Inversions don’t help.
Complaints about the U.S. tax system in a global economy are valid, and inversions, in which profitable companies move overseas by acquiring a company based in a country with friendlier tax laws, are a poor outcome for the U.S. economy. This issue will not go away until U.S. tax policies change. Nonetheless, while biopharma companies benefit from the higher prices in the U.S., which effectively fund global R&D, a long shadow will be cast on the industry each time an inversion happens. This is a tragedy of the commons in terms of industry stature and perception.
Address the paradox of plenty.
Drug prices in the U.S. are generally inversely correlated to the size of the treated population. That is, prices are relatively lower for drugs treating large groups of people with chronic diseases (think of high cholesterol or blood pressure) and are higher for diseases affecting smaller groups, like cancer and rare diseases. This can work at an economy-wide level as long as there aren’t too many patients treated with expensive drugs.
So far, so good, but breakthrough drugs usually come with high prices. Sofosbuvir (Sovaldi), Gilead Sciences’ treatment for hepatitis C, has a higher cure rate at a lower cost per cure than previous treatments did even though it has a higher per treatment cost. That’s good news for patients, payers, and the healthcare system in the long term. However, treating millions of people in a short period of time can strain payer budgets beyond their capacity. This is a legitimate issue for payers and the overall system.
Emerging immuno-oncology drugs (like the one President Carter took) are fundamentally changing the way we treat cancer. Individually, they cost more than $100,000 per patient, per year. Imagine what happens as combinations of these drugs become standard practice. At a minimum, companies will face a practical price-per-treatment ceiling. Similarly, it is hard to see long-term or curative gene therapies being broadly adopted under a one-time payment model, e.g., $1 million per patient in cash after treatment.
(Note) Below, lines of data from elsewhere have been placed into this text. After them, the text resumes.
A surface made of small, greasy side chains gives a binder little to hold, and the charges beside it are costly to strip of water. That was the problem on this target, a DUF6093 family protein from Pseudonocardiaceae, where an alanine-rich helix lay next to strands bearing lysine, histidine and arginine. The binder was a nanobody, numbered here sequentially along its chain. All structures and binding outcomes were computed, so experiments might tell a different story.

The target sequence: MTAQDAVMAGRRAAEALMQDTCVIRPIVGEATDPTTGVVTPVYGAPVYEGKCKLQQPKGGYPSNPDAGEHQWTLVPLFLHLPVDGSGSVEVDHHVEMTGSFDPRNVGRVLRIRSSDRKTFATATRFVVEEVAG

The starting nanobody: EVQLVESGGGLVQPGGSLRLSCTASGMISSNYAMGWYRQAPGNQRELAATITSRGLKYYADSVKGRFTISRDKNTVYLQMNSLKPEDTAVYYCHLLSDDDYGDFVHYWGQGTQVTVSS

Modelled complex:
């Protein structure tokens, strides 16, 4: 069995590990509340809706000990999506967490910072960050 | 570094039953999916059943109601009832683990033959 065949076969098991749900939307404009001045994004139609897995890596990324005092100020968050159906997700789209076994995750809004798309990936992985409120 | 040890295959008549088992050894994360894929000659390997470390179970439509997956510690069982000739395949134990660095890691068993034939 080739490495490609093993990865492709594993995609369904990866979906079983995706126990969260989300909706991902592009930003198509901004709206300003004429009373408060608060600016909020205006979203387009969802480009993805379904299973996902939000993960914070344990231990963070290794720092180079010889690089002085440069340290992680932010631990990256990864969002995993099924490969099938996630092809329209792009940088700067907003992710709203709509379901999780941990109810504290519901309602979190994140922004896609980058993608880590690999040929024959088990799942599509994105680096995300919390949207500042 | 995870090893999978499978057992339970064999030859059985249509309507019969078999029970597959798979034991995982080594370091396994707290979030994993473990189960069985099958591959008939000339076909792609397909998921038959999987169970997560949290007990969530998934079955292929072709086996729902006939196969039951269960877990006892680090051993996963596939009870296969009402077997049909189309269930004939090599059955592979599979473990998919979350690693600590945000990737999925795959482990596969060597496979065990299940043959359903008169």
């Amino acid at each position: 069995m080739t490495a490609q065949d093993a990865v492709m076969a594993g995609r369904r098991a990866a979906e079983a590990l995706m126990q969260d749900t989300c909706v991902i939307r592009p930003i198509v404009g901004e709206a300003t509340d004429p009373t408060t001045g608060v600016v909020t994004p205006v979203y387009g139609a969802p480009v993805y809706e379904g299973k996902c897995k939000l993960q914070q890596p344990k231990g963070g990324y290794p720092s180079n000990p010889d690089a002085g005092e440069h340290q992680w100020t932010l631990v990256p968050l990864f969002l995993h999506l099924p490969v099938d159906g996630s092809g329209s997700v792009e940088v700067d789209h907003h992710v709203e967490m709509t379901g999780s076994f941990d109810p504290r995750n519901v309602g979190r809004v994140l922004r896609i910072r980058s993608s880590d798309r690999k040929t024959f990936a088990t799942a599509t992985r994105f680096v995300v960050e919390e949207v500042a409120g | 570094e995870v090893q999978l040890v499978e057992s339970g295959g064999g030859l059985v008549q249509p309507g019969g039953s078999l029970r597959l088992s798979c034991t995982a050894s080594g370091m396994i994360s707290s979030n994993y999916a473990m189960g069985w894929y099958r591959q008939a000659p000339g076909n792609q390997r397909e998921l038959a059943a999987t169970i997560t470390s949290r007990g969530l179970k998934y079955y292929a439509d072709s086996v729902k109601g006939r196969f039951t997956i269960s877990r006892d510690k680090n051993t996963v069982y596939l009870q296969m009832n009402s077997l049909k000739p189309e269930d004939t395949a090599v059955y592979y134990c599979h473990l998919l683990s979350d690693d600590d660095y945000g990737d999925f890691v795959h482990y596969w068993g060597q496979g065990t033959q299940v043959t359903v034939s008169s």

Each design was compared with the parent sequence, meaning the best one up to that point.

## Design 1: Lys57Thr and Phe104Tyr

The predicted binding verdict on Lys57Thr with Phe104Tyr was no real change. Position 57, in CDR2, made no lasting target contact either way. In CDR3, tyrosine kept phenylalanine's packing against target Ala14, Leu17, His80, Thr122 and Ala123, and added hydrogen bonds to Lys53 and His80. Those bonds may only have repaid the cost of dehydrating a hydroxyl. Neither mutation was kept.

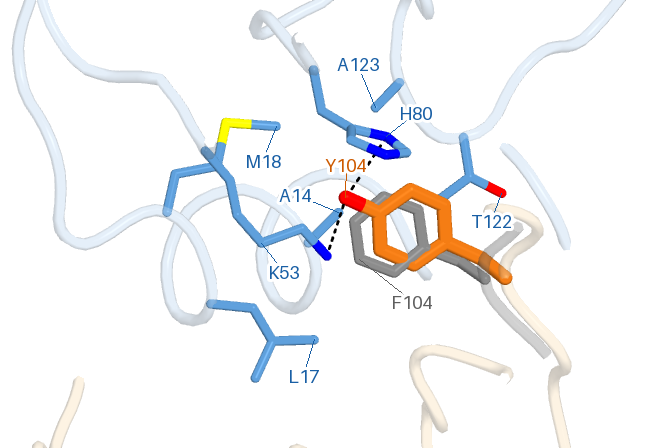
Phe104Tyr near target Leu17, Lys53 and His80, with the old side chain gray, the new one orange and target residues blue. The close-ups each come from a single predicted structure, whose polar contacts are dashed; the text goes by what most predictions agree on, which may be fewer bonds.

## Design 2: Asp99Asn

Let’s get ahead of this and articulate the value we’re delivering for patients and society. Let’s find creative approaches to pricing, like bundles and payment plans tied to time and outcome, and work directly with payers during clinical development to generate the data needed to support value pricing.
The cost case is no longer very compelling.
Arguments about the time, cost, and risk of R&D to justify pricing fall on deaf ears in the face of the overall industry’s profit margins, cash flows, and the dollars companies spend on marketing. In most cases, this is no longer the best foot that we can put forward.
Where do we go from here?
Decades of work and investment in science and biotechnology are finally paying off in a wave of transformative new therapeutics that is only beginning. These innovations and the improvements in human health they bring should be encouraged and rewarded with prices that reflect the value created for patients while acknowledging the challenges that payers have in the context of the overall U.S. healthcare system.
Communicating this mission and the progress we’re making should be a priority for everyone in the biotech industry.